Extracted data entries
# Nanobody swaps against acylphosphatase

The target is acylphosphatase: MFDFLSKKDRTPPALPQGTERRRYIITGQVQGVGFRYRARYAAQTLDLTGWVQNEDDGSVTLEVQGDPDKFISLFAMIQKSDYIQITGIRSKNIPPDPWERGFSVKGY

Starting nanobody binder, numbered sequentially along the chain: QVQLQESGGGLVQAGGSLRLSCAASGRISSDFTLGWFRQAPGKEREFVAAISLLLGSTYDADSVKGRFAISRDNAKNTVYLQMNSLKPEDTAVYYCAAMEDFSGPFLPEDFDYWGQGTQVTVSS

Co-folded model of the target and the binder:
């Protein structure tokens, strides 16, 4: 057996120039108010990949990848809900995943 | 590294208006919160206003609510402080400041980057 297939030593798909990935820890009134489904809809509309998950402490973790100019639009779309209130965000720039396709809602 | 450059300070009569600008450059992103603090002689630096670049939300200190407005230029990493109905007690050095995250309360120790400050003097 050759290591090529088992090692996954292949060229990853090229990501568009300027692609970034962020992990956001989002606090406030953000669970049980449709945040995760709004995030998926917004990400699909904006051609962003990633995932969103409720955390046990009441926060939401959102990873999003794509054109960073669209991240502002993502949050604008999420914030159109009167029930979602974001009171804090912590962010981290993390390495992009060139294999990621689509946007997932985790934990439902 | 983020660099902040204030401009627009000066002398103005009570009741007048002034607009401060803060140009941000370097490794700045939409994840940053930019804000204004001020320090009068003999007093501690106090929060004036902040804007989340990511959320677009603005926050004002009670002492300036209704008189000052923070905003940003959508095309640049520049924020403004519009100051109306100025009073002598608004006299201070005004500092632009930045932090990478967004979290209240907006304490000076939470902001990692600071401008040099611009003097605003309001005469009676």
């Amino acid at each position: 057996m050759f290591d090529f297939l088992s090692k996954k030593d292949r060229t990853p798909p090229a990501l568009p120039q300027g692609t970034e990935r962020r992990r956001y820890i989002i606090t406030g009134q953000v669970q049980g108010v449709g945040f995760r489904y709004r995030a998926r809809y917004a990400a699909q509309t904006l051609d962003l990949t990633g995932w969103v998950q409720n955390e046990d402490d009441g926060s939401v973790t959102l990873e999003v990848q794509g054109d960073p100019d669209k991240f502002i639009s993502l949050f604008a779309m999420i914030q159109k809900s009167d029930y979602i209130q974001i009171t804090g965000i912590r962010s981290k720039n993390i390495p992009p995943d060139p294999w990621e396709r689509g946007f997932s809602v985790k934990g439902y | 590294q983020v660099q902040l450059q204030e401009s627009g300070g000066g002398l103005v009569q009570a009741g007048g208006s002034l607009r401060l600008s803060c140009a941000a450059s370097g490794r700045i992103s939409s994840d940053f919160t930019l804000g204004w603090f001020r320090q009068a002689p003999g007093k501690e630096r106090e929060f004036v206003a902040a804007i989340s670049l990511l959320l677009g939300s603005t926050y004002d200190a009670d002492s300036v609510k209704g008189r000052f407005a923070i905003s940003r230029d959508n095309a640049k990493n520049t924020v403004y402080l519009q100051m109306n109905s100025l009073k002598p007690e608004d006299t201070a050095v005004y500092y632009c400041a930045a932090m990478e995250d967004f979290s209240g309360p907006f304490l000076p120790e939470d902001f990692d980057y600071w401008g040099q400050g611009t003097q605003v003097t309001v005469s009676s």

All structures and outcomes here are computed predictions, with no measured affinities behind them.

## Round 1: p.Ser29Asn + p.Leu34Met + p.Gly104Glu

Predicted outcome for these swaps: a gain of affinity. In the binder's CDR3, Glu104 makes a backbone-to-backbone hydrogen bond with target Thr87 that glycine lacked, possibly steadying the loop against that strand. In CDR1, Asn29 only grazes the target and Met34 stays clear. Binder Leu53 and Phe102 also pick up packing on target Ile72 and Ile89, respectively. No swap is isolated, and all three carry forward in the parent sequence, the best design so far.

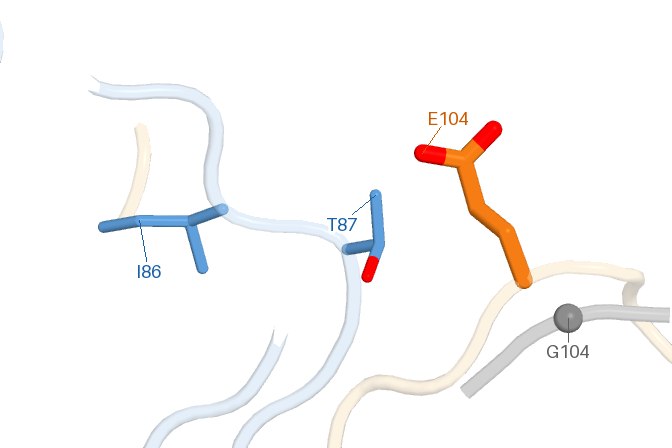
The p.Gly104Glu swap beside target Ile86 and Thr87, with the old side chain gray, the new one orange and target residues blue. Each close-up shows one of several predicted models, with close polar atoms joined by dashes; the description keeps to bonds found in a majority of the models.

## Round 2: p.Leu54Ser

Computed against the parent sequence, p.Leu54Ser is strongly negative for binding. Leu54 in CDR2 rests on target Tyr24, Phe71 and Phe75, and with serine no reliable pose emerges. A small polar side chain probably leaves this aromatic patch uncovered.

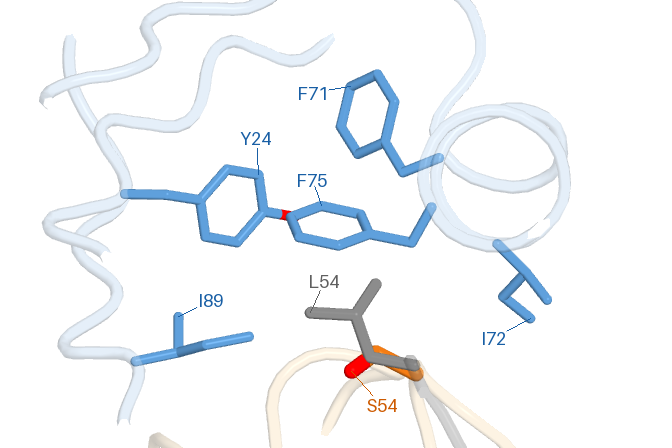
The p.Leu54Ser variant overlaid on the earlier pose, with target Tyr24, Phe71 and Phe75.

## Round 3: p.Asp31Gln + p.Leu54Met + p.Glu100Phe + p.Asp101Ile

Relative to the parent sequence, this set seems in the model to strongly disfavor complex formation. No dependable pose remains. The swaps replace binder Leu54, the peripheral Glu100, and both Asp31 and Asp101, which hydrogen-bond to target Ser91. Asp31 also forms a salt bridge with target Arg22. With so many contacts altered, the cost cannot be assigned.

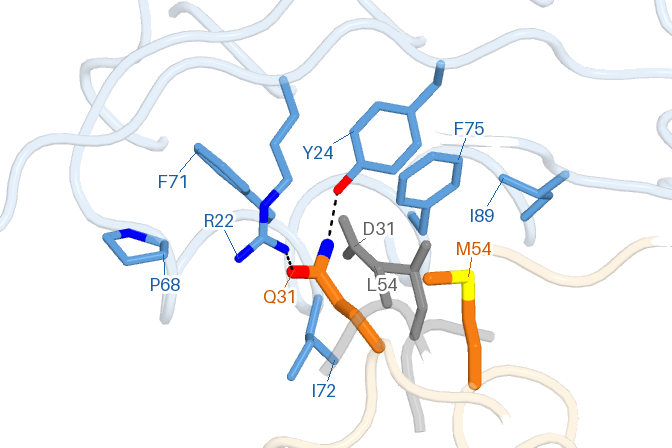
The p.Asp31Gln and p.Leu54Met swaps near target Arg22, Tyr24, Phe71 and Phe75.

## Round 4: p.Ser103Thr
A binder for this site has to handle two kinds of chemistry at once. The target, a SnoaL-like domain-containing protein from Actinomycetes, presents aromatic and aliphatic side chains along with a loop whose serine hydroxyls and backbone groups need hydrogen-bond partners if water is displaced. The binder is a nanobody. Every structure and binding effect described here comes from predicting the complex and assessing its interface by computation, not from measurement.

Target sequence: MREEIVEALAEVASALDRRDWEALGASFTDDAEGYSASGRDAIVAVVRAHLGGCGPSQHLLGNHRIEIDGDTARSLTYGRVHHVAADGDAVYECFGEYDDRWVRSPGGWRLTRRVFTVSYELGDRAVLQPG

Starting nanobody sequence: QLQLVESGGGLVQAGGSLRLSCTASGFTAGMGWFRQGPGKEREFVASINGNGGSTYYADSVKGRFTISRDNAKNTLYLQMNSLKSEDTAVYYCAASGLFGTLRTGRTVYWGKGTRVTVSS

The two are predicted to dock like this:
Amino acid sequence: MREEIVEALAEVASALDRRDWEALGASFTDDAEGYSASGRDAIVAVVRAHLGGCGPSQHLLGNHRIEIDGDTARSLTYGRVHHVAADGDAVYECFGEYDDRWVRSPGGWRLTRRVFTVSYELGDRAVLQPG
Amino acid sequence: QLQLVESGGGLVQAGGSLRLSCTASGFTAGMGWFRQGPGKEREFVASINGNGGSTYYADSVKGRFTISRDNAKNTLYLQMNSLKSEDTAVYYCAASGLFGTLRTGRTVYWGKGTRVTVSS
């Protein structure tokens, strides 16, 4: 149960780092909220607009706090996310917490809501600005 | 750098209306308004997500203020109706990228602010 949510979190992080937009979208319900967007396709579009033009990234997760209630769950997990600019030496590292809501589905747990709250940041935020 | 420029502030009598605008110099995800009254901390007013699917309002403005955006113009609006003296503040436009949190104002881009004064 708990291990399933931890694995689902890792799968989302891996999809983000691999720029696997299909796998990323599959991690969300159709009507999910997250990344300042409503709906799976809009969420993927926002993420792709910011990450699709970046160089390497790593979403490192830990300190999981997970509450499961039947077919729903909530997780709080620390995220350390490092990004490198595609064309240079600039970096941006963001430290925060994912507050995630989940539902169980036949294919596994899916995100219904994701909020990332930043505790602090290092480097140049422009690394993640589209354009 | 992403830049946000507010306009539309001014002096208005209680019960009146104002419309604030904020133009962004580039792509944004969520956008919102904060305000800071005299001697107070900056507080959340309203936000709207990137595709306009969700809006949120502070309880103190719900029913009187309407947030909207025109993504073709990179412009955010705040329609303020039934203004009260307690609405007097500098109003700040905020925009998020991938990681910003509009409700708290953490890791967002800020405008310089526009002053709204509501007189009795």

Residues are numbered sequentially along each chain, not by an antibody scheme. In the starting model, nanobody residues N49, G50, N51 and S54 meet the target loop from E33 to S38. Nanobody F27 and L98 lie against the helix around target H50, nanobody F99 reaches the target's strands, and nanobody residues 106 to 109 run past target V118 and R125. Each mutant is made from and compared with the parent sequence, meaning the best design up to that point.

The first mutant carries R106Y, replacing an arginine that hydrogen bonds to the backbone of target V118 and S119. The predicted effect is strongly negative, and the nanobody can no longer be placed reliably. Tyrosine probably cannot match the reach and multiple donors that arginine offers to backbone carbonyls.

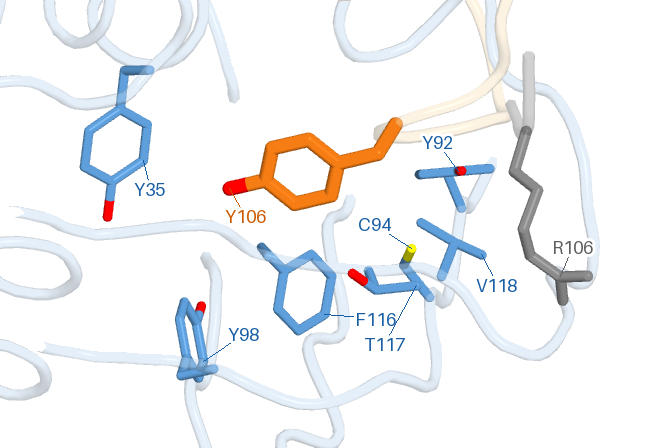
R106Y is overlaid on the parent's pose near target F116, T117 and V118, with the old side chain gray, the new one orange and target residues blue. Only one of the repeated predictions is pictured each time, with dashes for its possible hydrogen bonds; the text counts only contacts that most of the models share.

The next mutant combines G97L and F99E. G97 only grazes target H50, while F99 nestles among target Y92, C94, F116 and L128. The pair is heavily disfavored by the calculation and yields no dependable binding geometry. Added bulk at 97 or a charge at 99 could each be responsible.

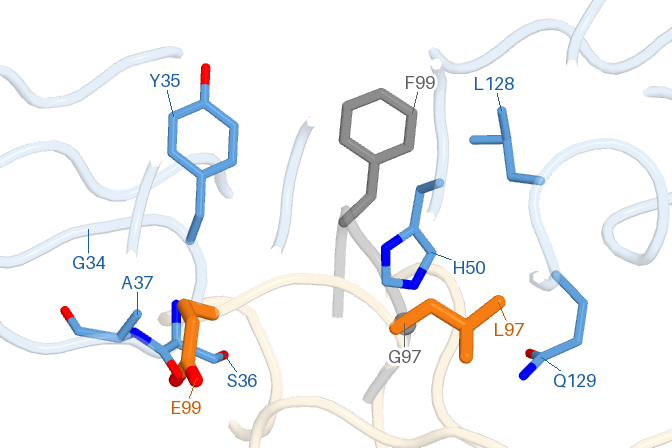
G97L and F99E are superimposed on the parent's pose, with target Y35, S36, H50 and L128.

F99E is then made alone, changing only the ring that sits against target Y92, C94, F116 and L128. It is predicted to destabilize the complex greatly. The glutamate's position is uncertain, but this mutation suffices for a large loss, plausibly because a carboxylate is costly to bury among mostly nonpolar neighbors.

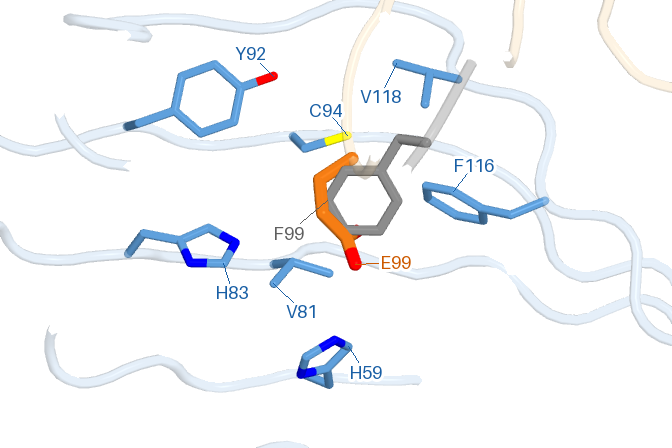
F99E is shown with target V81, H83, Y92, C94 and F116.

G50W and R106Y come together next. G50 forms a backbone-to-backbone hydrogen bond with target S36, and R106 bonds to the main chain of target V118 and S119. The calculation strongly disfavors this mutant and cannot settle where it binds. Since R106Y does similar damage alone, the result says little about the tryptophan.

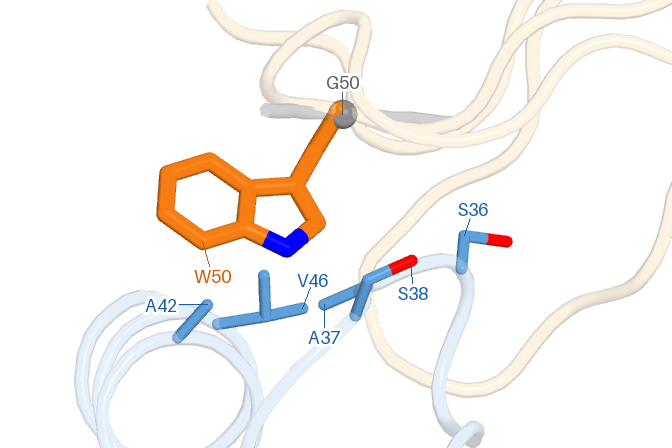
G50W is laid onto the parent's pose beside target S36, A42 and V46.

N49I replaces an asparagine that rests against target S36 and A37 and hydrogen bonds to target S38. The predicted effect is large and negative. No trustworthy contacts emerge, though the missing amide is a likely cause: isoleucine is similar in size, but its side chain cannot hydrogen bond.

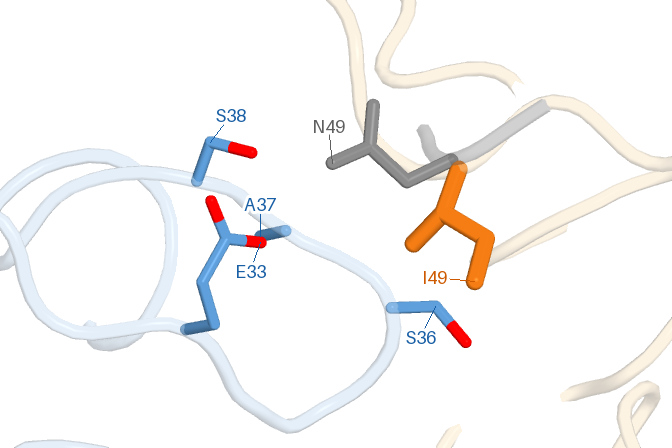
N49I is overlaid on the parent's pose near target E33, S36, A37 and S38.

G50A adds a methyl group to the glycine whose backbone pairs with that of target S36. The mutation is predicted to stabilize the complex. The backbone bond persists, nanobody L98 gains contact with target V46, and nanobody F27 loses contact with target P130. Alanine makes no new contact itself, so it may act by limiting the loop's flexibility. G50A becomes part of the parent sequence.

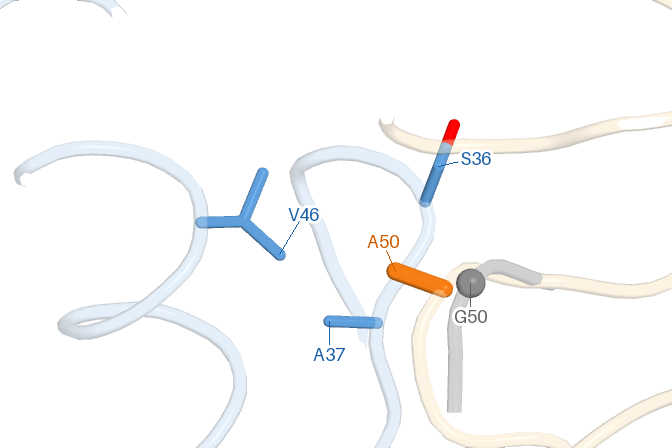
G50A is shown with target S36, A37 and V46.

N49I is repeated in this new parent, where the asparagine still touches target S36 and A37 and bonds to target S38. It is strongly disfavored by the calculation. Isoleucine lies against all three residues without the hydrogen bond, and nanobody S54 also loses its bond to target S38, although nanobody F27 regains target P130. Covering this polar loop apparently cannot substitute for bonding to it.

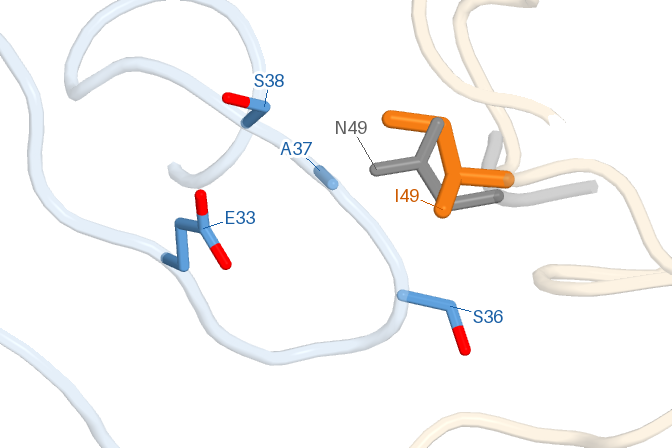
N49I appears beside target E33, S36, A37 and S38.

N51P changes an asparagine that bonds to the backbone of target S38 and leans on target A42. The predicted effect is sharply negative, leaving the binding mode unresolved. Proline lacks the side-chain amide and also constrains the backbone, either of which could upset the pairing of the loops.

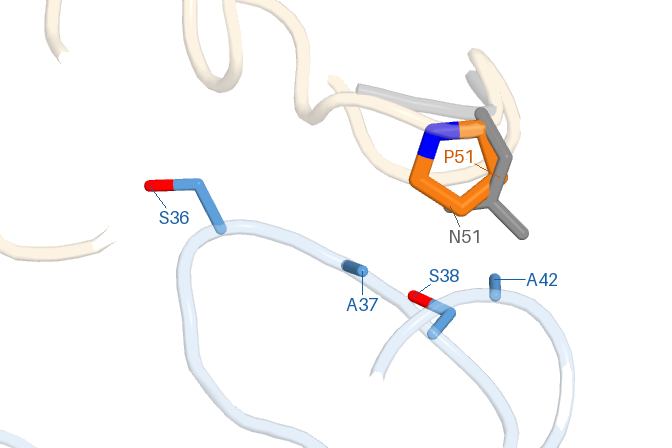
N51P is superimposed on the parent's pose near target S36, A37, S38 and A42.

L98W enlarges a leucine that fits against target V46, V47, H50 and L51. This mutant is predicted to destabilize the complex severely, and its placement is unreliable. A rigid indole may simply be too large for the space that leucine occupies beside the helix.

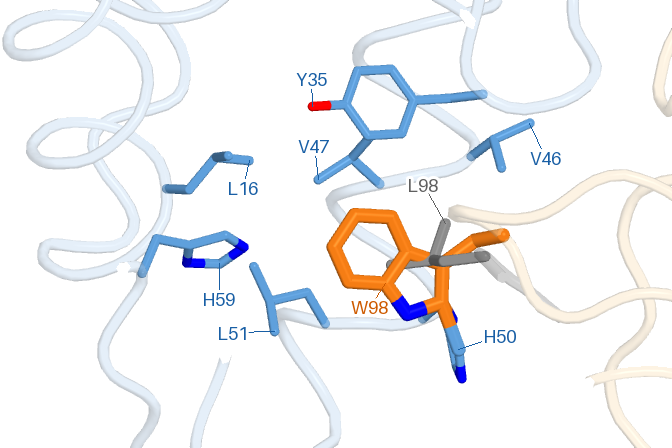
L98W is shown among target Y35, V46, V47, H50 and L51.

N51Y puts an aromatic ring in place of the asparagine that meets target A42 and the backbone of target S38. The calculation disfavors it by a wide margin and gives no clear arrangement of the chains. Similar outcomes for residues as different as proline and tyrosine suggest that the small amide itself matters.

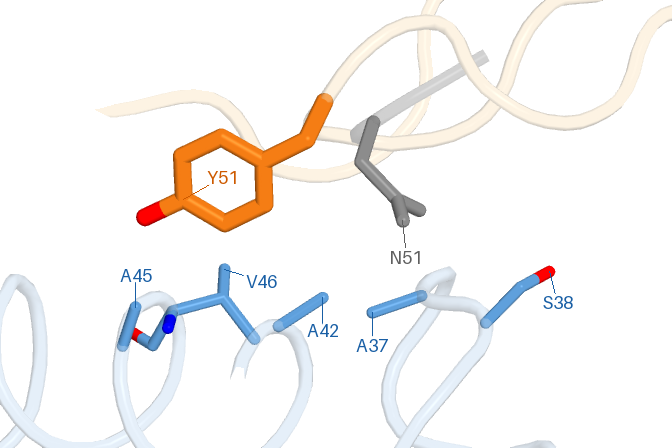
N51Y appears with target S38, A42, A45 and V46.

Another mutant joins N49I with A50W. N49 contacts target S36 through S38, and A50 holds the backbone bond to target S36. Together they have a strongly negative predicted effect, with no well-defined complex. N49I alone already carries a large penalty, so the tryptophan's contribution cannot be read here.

▶ [TASK STATEMENT]:
The copy you give must run from the line containing "L98W is shown" through the last line of the records, exactly, with the pictures left out.

▶ [OUTPUT]:
L98W is shown among target Y35, V46, V47, H50 and L51.

N51Y puts an aromatic ring in place of the asparagine that meets target A42 and the backbone of target S38. The calculation disfavors it by a wide margin and gives no clear arrangement of the chains. Similar outcomes for residues as different as proline and tyrosine suggest that the small amide itself matters.

N51Y appears with target S38, A42, A45 and V46.

Another mutant joins N49I with A50W. N49 contacts target S36 through S38, and A50 holds the backbone bond to target S36. Together they have a strongly negative predicted effect, with no well-defined complex. N49I alone already carries a large penalty, so the tryptophan's contribution cannot be read here.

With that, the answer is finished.